Aim of the task - For the data that follows, print the line with "Analyst: With the", the line with "Engineer: How does", and all lines between them, exactly as they stand. Omit pictures and add nothing.

[Records from a collection]
○ ○ ○ ○
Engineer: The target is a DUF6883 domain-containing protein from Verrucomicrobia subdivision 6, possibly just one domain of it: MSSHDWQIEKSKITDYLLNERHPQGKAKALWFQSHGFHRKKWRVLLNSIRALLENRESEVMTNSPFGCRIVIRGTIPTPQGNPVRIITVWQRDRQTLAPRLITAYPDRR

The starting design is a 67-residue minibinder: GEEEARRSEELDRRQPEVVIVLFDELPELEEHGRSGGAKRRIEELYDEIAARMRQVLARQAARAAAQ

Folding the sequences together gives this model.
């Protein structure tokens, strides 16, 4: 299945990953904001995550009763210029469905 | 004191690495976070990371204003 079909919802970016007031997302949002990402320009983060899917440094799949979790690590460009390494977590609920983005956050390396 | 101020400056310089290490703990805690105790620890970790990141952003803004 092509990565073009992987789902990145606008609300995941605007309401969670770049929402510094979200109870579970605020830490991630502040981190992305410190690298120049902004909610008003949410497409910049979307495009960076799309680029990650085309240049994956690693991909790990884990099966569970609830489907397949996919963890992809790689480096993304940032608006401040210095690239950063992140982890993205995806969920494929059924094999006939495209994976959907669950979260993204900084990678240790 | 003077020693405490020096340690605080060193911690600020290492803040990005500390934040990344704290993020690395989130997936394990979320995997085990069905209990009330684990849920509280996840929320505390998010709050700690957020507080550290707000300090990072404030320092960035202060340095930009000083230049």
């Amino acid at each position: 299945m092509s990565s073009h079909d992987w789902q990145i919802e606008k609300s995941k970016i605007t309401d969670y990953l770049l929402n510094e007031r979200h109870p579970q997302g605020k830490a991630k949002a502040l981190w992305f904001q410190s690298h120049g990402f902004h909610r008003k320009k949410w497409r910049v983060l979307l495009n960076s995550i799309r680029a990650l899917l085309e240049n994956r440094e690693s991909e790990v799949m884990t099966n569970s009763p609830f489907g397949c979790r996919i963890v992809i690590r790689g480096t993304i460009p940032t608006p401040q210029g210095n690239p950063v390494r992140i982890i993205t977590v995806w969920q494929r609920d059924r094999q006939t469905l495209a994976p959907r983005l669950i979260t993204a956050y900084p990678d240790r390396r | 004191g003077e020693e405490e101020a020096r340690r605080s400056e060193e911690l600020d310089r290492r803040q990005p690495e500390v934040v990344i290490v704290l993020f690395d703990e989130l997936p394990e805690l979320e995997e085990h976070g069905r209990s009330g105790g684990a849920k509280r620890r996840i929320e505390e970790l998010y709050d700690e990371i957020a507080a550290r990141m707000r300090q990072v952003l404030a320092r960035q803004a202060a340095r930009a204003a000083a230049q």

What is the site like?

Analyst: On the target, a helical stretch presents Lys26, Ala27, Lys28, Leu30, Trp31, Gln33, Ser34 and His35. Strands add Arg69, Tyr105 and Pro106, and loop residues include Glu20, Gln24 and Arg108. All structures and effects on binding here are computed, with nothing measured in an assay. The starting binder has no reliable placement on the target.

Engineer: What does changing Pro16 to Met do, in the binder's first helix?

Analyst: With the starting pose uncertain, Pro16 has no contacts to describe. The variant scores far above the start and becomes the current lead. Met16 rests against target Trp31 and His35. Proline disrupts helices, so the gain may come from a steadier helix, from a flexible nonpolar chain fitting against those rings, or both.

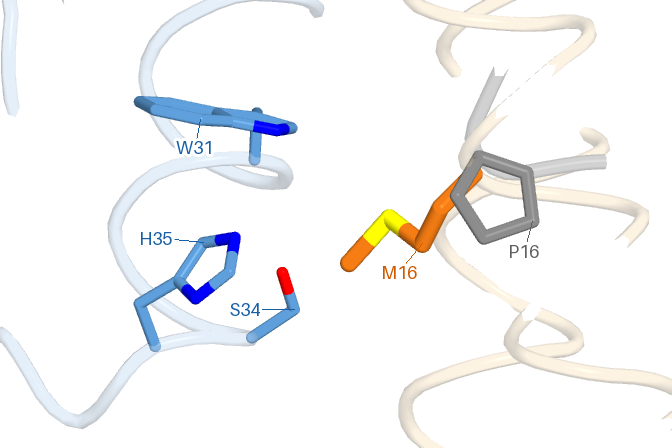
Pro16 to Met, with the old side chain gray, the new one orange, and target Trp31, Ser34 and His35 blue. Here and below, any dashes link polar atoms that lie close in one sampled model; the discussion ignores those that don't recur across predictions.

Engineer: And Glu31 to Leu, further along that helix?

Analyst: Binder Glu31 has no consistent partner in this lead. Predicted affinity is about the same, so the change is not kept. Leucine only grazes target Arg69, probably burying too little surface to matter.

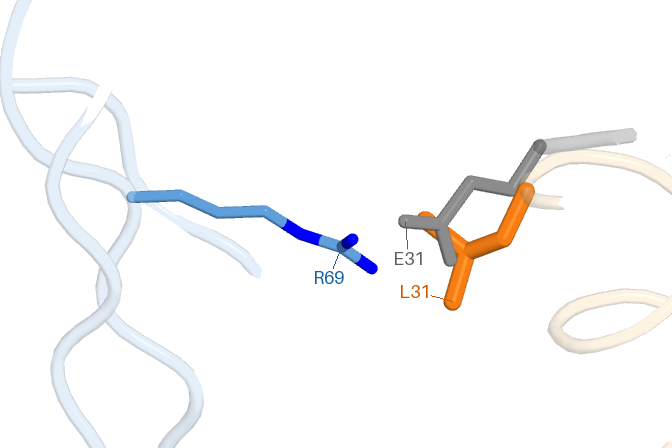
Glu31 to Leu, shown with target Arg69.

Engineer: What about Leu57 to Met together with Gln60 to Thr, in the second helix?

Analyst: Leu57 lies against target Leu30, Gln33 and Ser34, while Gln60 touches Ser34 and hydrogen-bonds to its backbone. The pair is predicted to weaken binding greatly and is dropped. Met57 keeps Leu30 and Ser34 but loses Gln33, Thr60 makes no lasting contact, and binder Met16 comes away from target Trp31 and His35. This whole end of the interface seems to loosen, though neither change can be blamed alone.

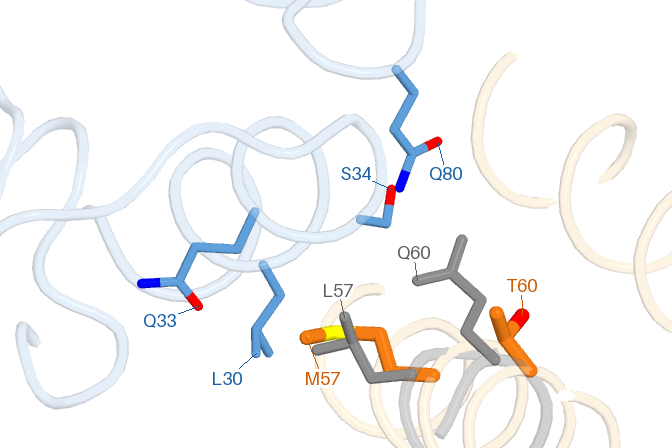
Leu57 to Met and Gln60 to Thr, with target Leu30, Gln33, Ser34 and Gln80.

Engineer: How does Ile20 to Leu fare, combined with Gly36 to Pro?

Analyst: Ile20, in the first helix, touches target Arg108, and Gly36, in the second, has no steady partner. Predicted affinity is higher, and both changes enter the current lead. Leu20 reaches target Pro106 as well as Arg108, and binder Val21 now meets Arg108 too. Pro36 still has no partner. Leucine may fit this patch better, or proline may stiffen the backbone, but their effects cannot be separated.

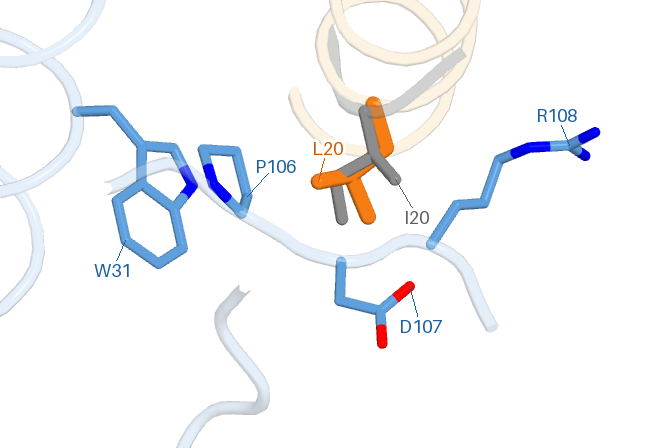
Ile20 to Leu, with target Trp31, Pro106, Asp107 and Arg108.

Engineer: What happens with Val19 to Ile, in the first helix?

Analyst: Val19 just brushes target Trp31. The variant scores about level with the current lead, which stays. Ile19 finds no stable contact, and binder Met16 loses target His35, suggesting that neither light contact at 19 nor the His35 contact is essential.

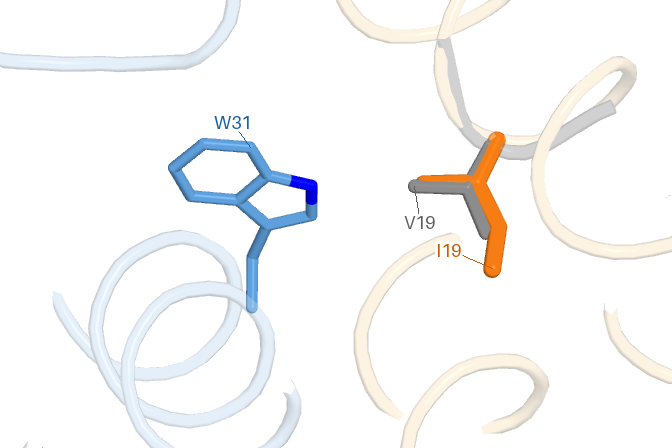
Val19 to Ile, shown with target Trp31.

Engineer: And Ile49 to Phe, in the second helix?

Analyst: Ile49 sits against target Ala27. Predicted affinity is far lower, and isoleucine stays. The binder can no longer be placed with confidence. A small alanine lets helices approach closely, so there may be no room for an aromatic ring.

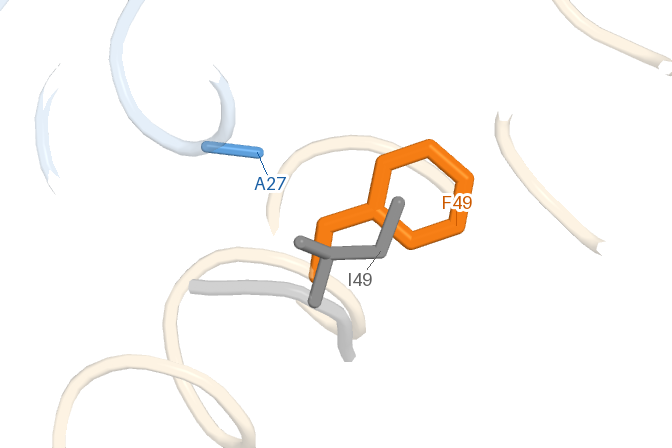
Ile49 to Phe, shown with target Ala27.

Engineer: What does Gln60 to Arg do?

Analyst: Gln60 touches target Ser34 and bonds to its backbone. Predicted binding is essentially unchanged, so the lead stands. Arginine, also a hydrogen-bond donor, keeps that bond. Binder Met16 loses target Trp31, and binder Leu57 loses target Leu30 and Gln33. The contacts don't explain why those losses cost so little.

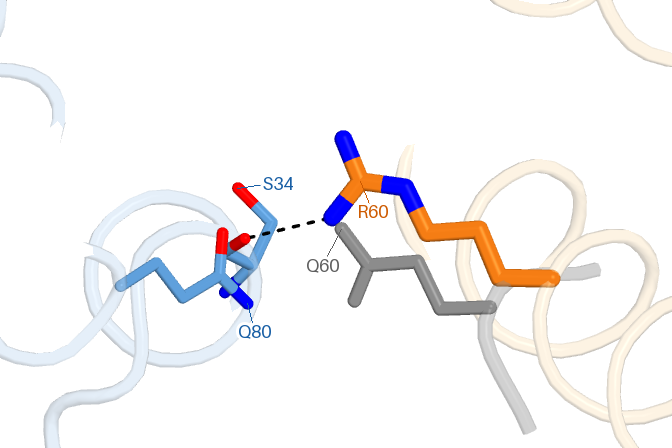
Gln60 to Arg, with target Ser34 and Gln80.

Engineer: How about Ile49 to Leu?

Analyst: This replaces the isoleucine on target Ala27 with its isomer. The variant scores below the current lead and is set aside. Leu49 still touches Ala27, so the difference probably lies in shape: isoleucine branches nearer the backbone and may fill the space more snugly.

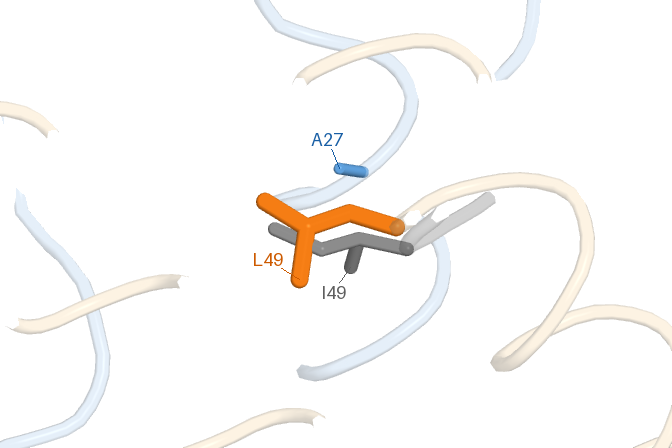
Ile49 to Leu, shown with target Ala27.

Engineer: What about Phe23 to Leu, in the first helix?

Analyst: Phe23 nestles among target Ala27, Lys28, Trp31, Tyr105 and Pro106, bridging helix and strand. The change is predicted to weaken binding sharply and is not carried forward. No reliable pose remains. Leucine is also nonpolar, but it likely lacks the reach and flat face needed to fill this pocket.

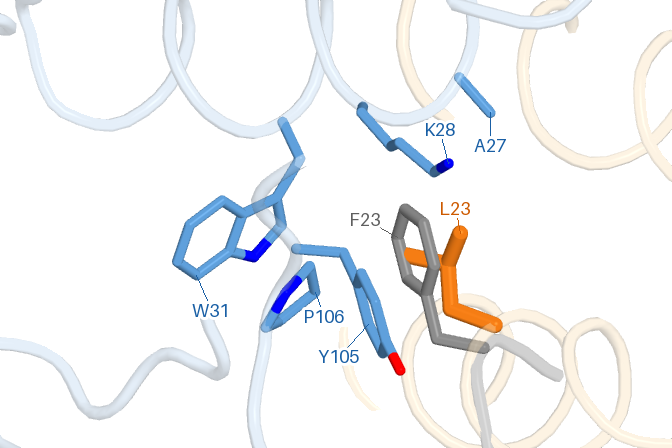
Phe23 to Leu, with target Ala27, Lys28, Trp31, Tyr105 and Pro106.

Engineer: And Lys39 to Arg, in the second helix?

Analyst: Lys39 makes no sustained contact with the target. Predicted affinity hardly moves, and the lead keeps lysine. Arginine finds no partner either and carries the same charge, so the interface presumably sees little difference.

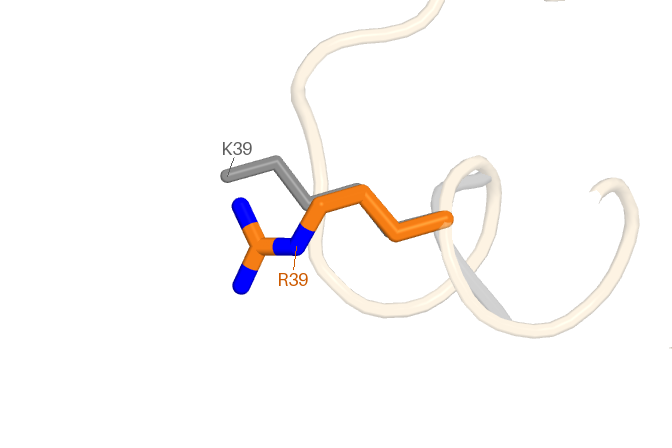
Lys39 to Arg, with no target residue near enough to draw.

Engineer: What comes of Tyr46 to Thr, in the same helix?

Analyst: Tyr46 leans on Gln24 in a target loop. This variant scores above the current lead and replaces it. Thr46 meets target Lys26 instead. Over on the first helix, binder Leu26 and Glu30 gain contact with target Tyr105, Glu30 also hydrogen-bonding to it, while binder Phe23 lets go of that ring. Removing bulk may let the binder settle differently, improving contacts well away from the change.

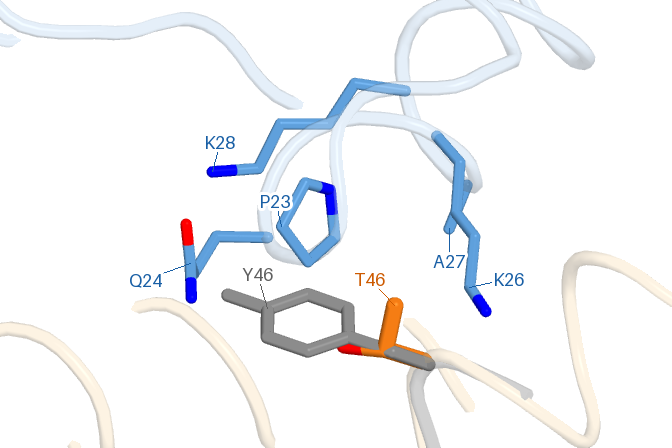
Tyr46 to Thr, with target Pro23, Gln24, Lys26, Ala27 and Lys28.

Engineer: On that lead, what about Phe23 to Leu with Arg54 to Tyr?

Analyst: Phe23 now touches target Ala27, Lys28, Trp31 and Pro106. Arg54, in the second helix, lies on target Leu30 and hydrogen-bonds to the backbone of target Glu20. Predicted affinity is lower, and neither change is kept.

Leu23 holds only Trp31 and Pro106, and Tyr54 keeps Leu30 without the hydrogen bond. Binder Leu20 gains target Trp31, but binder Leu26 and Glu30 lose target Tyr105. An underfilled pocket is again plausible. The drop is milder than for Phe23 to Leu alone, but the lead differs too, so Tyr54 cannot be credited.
○ ○ ○ ○
The completed task -
Analyst: With the starting pose uncertain, Pro16 has no contacts to describe. The variant scores far above the start and becomes the current lead. Met16 rests against target Trp31 and His35. Proline disrupts helices, so the gain may come from a steadier helix, from a flexible nonpolar chain fitting against those rings, or both.

Pro16 to Met, with the old side chain gray, the new one orange, and target Trp31, Ser34 and His35 blue. Here and below, any dashes link polar atoms that lie close in one sampled model; the discussion ignores those that don't recur across predictions.

Engineer: And Glu31 to Leu, further along that helix?

Analyst: Binder Glu31 has no consistent partner in this lead. Predicted affinity is about the same, so the change is not kept. Leucine only grazes target Arg69, probably burying too little surface to matter.

Glu31 to Leu, shown with target Arg69.

Engineer: What about Leu57 to Met together with Gln60 to Thr, in the second helix?

Analyst: Leu57 lies against target Leu30, Gln33 and Ser34, while Gln60 touches Ser34 and hydrogen-bonds to its backbone. The pair is predicted to weaken binding greatly and is dropped. Met57 keeps Leu30 and Ser34 but loses Gln33, Thr60 makes no lasting contact, and binder Met16 comes away from target Trp31 and His35. This whole end of the interface seems to loosen, though neither change can be blamed alone.

Leu57 to Met and Gln60 to Thr, with target Leu30, Gln33, Ser34 and Gln80.

Engineer: How does Ile20 to Leu fare, combined with Gly36 to Pro?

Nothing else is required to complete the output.